A climate scientist whose career was destroyed by climate change deniers, Milan Wells has fled to a remote island with his daughter, desperate to protect her from the world's worsening weather.
Bremen Book Club, January 2020
Bremen Book Club, January 2020
A Category Five hurricane sweeps up the eastern seaboard of North America, leaving devastation in its wake, its outer wings brushing over tiny Blaze Island. During this wild night, a stranger washes up on the doorstep of the isolated house where Wells lives with his daughter Miranda. 

Seemingly safe in her father's realm, Miranda walks the island's rocky shores, helping her father with his daily weather records. But the stranger's arrival breaks open Miranda's world, stirs up memories of events of long ago and compels her to wonder what her father is up to with his mysterious weather experiments. In the aftermath of the storm, she finds herself in a world altered so quickly that she hardly knows what has happened or what the unpredictable future will bring. (Publisher)

Bremen FMS Book Club: 30 Dec 2020 (virtual meeting)

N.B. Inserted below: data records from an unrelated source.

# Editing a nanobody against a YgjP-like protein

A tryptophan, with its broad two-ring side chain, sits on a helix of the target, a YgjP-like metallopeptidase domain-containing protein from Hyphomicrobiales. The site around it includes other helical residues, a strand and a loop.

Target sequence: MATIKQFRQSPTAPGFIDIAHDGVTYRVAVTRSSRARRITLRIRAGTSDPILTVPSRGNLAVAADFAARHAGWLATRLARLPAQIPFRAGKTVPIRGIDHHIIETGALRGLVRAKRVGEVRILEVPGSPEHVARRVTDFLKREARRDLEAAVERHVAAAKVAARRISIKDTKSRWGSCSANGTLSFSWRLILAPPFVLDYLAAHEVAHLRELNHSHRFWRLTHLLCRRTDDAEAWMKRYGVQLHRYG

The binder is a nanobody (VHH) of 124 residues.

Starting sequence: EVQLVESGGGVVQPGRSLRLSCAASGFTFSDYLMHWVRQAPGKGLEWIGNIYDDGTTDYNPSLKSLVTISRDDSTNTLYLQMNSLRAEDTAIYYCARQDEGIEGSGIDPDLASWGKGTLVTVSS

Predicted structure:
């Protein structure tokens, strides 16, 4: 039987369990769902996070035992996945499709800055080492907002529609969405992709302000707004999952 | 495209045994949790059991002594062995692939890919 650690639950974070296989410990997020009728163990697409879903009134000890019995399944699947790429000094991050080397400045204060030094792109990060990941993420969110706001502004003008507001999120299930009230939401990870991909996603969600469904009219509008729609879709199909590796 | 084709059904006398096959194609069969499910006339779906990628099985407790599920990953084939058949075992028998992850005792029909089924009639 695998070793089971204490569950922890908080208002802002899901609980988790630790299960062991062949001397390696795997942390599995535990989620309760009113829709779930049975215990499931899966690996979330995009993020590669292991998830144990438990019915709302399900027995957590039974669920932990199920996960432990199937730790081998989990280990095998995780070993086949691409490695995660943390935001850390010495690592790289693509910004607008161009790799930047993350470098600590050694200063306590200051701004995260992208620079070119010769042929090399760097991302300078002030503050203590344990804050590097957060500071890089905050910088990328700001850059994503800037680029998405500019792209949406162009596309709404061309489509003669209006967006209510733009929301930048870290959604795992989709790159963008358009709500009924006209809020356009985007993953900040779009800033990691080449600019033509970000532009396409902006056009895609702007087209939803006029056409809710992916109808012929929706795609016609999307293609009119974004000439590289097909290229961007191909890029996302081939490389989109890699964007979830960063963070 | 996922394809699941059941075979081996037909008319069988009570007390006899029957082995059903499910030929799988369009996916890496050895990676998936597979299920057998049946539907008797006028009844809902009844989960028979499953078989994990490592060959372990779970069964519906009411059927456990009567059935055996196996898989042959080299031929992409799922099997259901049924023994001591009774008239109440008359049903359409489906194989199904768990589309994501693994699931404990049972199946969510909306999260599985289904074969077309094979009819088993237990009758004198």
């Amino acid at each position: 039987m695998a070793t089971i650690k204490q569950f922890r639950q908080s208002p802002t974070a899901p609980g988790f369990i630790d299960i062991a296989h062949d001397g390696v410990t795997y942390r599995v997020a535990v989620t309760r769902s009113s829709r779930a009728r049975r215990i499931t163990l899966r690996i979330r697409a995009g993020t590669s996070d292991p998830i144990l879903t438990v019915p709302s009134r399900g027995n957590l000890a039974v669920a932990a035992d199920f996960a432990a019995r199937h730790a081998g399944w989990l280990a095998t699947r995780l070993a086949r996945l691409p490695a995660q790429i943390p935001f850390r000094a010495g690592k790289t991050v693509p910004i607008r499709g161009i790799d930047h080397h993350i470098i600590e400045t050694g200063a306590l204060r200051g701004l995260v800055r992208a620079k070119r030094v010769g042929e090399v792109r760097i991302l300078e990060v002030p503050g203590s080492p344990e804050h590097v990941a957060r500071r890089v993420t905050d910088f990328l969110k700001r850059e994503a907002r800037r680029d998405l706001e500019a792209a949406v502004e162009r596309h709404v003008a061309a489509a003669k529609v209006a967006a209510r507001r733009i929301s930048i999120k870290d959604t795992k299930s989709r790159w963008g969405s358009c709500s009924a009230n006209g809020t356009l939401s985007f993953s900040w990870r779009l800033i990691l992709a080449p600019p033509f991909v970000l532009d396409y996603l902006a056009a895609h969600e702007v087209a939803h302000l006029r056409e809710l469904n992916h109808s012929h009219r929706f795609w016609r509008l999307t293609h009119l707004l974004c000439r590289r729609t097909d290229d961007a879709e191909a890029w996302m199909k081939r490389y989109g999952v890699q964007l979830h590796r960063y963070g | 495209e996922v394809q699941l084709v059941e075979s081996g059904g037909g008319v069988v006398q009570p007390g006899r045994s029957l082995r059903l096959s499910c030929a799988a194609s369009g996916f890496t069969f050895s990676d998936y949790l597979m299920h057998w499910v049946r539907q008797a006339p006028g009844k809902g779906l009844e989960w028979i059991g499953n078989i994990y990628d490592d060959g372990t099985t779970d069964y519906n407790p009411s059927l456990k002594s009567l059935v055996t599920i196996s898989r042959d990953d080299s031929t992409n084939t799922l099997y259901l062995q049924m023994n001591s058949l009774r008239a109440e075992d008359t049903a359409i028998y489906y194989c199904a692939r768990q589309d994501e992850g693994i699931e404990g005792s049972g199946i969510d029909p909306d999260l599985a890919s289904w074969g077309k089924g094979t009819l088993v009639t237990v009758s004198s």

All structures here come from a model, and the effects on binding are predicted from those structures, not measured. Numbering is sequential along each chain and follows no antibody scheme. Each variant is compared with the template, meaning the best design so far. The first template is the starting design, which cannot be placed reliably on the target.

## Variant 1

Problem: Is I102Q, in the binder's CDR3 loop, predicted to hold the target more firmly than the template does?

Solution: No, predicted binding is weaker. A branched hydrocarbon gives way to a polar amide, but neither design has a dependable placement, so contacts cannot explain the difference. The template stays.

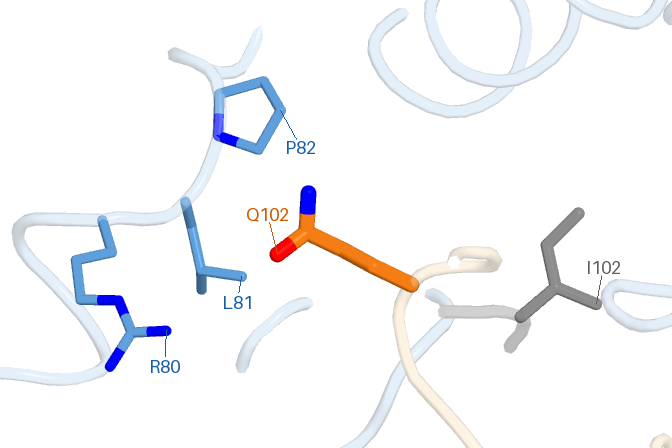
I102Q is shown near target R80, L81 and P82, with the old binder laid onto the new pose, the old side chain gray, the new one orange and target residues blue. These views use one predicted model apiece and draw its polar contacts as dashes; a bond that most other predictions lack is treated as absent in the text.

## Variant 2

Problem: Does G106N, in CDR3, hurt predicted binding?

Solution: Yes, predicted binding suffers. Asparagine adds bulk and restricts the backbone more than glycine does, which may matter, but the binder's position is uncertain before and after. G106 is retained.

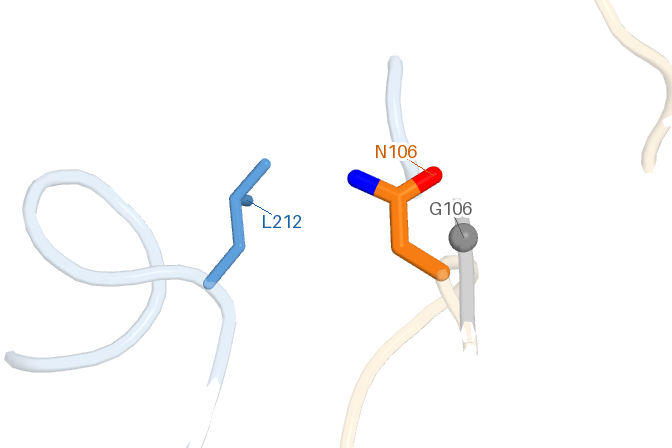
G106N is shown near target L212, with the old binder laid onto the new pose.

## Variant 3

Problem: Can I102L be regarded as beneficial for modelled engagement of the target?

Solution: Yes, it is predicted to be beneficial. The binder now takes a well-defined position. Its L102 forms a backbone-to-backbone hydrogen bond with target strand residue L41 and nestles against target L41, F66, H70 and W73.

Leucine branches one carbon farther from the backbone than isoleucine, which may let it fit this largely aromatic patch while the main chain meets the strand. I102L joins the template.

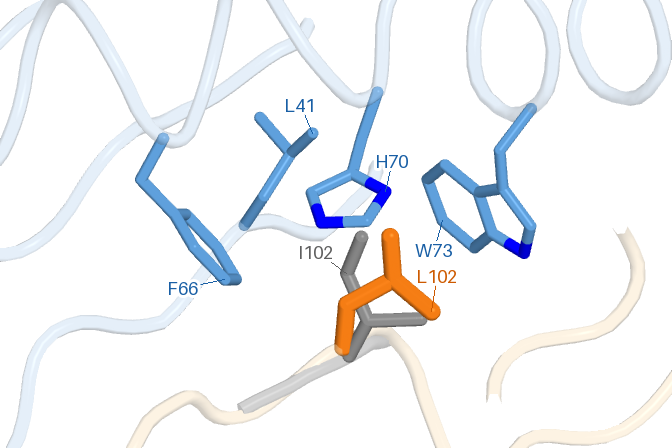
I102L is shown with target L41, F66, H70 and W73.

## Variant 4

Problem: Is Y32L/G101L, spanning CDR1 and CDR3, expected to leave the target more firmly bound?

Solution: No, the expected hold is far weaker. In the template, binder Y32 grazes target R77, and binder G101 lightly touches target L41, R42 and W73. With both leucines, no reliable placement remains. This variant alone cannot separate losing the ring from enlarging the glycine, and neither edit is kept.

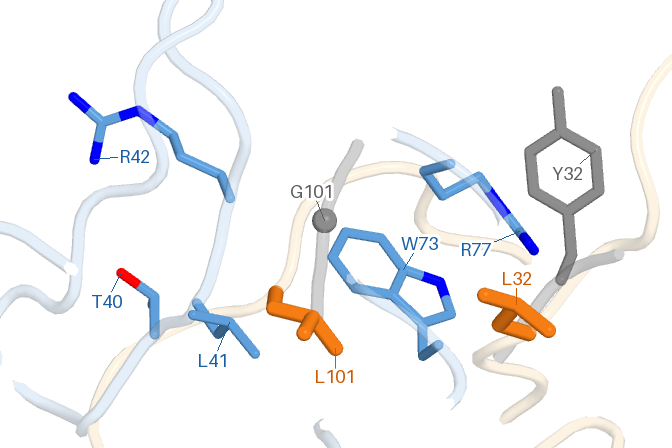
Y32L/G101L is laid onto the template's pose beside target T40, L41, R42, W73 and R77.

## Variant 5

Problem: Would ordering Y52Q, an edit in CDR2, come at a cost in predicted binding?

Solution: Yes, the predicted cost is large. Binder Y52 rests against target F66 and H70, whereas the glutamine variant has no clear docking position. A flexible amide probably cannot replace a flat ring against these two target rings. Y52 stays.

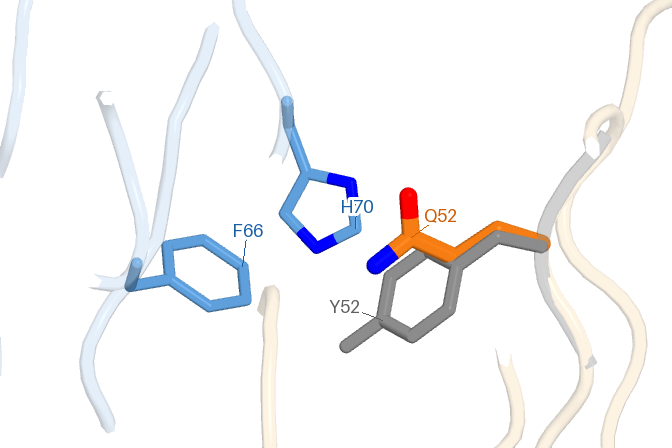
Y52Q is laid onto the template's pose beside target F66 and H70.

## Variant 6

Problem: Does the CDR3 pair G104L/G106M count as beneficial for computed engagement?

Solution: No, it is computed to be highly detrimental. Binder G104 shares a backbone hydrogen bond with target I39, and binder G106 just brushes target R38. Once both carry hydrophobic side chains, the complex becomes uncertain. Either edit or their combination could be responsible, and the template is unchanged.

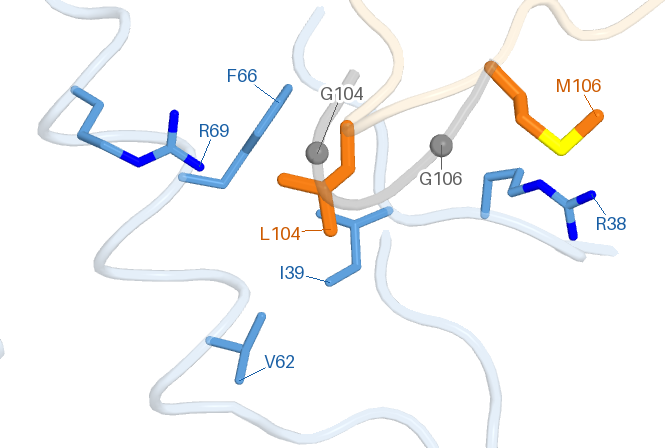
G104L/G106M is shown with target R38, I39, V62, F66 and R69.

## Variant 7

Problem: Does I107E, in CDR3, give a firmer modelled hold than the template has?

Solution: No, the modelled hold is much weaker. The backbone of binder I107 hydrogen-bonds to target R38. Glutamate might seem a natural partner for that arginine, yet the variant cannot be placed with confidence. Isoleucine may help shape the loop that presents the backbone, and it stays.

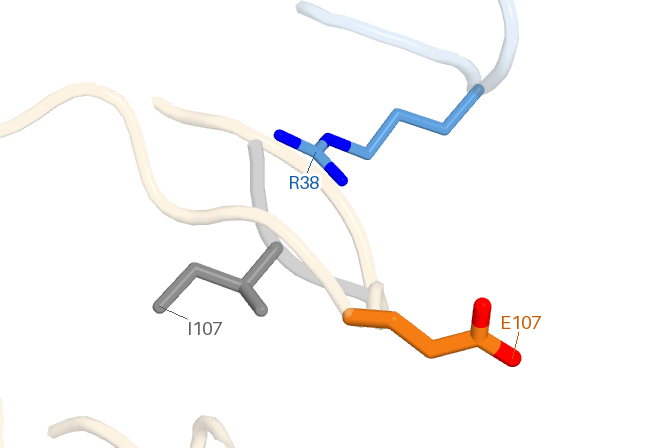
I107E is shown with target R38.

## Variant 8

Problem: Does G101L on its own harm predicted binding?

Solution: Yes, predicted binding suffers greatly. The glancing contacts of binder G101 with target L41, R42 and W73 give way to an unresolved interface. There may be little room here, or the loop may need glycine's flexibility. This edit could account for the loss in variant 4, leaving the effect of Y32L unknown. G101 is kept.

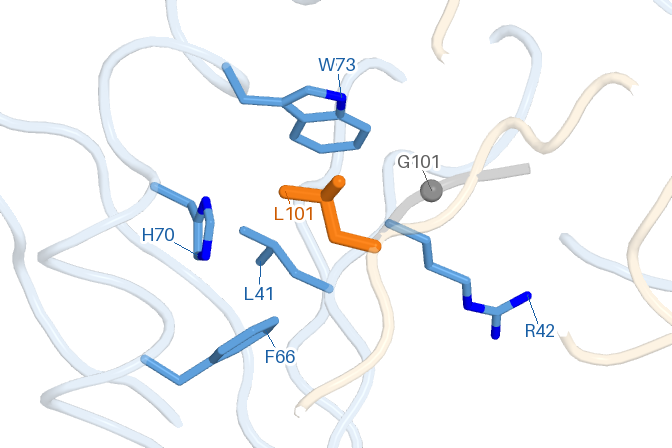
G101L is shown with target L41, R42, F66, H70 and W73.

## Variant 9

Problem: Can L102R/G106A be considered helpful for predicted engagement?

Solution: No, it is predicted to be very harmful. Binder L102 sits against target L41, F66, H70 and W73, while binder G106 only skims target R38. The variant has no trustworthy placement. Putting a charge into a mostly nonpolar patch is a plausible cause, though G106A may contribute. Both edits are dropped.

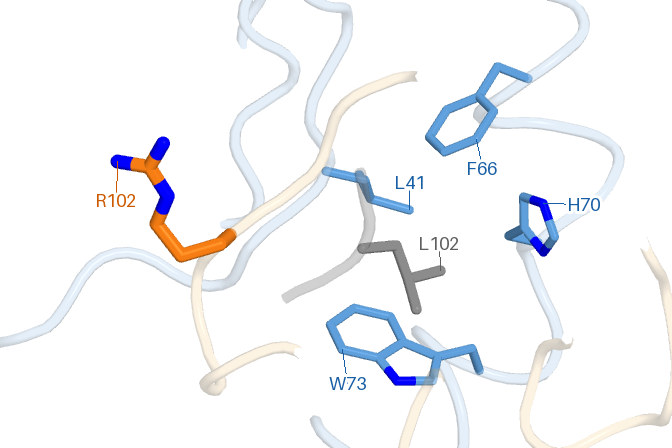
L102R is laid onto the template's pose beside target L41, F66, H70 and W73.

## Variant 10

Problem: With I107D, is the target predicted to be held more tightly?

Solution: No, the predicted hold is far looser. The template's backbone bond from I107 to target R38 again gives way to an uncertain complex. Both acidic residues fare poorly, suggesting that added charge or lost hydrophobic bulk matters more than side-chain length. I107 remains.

Some issues and further reading discussed:

We talked about climate scientists who have been driven to become activists--something of an oxymoron for a scientist! One example is  Peter Kalmus, who went off the grid with his family and has written about this experience. His twitter handle is @ClimateHuman. His book about the transformation, Being the Change: Live Well and Spark a Climate Revolution is available from bookstores or can be read online on his website.

Michael Mann is the geophysicist at Penn State University responsible for the so-called “hockey stick” graph in 1999 that was so controversial in the U.S. He turned to science communication and outright activism after that experience and has written widely about it, most recently in his 2021 book The New Climate War which documents the thirty year history of the oil companies’ public misinformation campaign in the U.S.--the same one that the geochemist Tina is confronted with in 1984 in Gaines’s 2001 novel Carbon Dreams, which the book club discussed in 2016.  His twitter handle is @MichaelEMann

Thinking of how quickly a global research effort has produced viable vaccines for the pandemic, Heather asked whether we see hope for mediating climate change. The meteorologist, journalist, and activist Eric Holthaus has recently written a book on the topic: The Future Earth: A Radical Vision for What's Possible in the Age of Warming. His twitter handle is @EricHolthaus

The Project Drawdown website also assembles information on climate change “solutions” research.